わざわざ霧沢さんに頼むということは……そういうことですよね。」
黒田は悔しそうに顔をゆがめると、行人の肩に飛び乗った。そして真っ直ぐに行也を見上げる。
「そうじゃ。謝罪と講和を申し出て、それでも駄目なら……どんな手を使っても勝たねばならない。」
「わかりました。でも俺はずっとこの兜と一緒に戦ってきたんです! だから今回も俺がやります!」
拳を強く握りしめ、強いまなざしで黒田を見つめる行也。黒田は金色の目を冷たく光らせた。
「お前は弟を犯罪者の弟にするつもりか? 敵を殺めるかもしれない技を一瞬も迷わずに使えるのか? 今回はその一瞬すら命とりじゃ。」
俯く行也。黒田は暗く濁った声で言葉を続ける。
「今回は絶対に失敗が出来ない。頭の回転が速い者に任せたいというのは本当じゃ。
一〇八計とレジェンド一〇八計は軍師だけが同時に使えるんじゃが、その効果は知能指数とかに比例するということを自分探しの旅で思い出したんじゃ。

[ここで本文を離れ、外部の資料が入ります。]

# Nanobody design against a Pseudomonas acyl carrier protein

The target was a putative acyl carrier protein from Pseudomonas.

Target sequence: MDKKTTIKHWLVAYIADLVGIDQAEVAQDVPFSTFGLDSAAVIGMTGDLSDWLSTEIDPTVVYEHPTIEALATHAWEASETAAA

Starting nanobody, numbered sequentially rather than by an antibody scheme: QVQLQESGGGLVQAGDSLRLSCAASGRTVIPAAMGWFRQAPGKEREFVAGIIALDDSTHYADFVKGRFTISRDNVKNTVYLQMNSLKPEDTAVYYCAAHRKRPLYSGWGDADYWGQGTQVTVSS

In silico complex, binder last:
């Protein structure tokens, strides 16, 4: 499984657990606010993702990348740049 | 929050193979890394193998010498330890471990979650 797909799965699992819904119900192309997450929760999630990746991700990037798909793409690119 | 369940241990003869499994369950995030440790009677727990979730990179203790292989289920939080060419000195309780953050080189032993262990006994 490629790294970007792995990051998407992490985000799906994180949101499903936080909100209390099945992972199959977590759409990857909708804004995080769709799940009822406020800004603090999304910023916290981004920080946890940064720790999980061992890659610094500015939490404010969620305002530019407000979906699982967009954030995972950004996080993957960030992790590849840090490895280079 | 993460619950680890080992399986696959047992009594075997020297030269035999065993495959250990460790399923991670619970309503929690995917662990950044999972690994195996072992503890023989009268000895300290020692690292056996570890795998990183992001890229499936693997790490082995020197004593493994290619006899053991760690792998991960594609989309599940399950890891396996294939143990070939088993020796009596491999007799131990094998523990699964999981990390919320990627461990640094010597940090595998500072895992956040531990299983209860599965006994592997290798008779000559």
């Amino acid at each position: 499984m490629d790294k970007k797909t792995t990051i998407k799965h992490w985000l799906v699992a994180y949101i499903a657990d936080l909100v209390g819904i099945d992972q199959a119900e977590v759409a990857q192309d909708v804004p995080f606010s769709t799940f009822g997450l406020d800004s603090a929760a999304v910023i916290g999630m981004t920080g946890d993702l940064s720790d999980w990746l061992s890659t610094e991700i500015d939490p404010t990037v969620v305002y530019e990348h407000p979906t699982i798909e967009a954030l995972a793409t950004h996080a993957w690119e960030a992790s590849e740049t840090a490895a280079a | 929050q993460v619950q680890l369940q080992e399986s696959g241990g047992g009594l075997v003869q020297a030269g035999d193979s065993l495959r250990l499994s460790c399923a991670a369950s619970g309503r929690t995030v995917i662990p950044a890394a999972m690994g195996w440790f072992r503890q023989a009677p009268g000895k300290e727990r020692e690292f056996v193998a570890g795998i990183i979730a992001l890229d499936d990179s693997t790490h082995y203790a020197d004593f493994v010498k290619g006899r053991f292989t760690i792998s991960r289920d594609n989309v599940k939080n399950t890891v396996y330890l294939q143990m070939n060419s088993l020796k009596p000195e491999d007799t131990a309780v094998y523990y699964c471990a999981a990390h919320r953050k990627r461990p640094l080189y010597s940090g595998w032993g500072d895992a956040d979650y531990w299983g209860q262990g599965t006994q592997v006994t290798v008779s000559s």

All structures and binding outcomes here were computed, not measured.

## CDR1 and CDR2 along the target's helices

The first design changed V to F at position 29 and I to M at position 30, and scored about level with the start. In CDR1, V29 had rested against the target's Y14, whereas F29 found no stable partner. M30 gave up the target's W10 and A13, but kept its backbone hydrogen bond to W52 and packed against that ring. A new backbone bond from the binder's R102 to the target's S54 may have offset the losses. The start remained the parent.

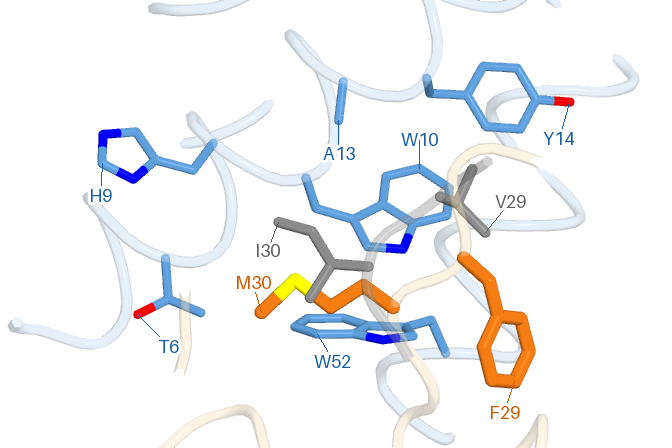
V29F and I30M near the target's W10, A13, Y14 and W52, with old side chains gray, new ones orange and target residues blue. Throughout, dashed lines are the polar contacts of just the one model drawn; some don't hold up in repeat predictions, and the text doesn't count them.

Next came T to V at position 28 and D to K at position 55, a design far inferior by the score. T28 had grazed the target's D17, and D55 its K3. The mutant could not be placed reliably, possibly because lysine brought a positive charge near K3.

とにかく前も同じことを言ったが、他人の手を汚させたくないとかそんな感情論は捨てろ。
ただひたすらに勝つ方法だけを考えろ。そうでなければ……何も守ることはできん!」
「……わかりました。…申し訳ありません…霧沢さんも……」
白い顔で力なく兜を霧沢へ渡す行也。黒田はそれを見届けると、作戦を早口で述べた。
「……という作戦だ。さあ、変身じゃ!」
七人は頷くと、兜の緒を締めて変身した。
「戦で煌めく千里眼 黒田官兵衛 愉快に暗躍。」
「過激に輝け! 薩摩魂! 島津義弘 気合で参上!」
「気狂いなまでに美しく! 細川忠興 知的に活躍!」
「南蛮文化の風を受け 大友義鎮 夢見て出航!」
「この空に 爪痕残せ 肥前の熊手! 腕が鳴るなり! 龍造寺!」
「時は今 知将が光る 五月晴れ 明智光秀 闇を撃つ!」
「武士道は 死に物狂いといへるなり 鍋島直茂 覚悟を決める!」
「KY戦士! 出陣!」
声を揃えて叫ぶ七人。彼らは闇夜に染まった海上を全速力で駆けていく。
――黒田の予想は的中した。
空の色と同じく真っ暗な海上では。巨大な戦艦が手薬煉引いて行也達を待っていた。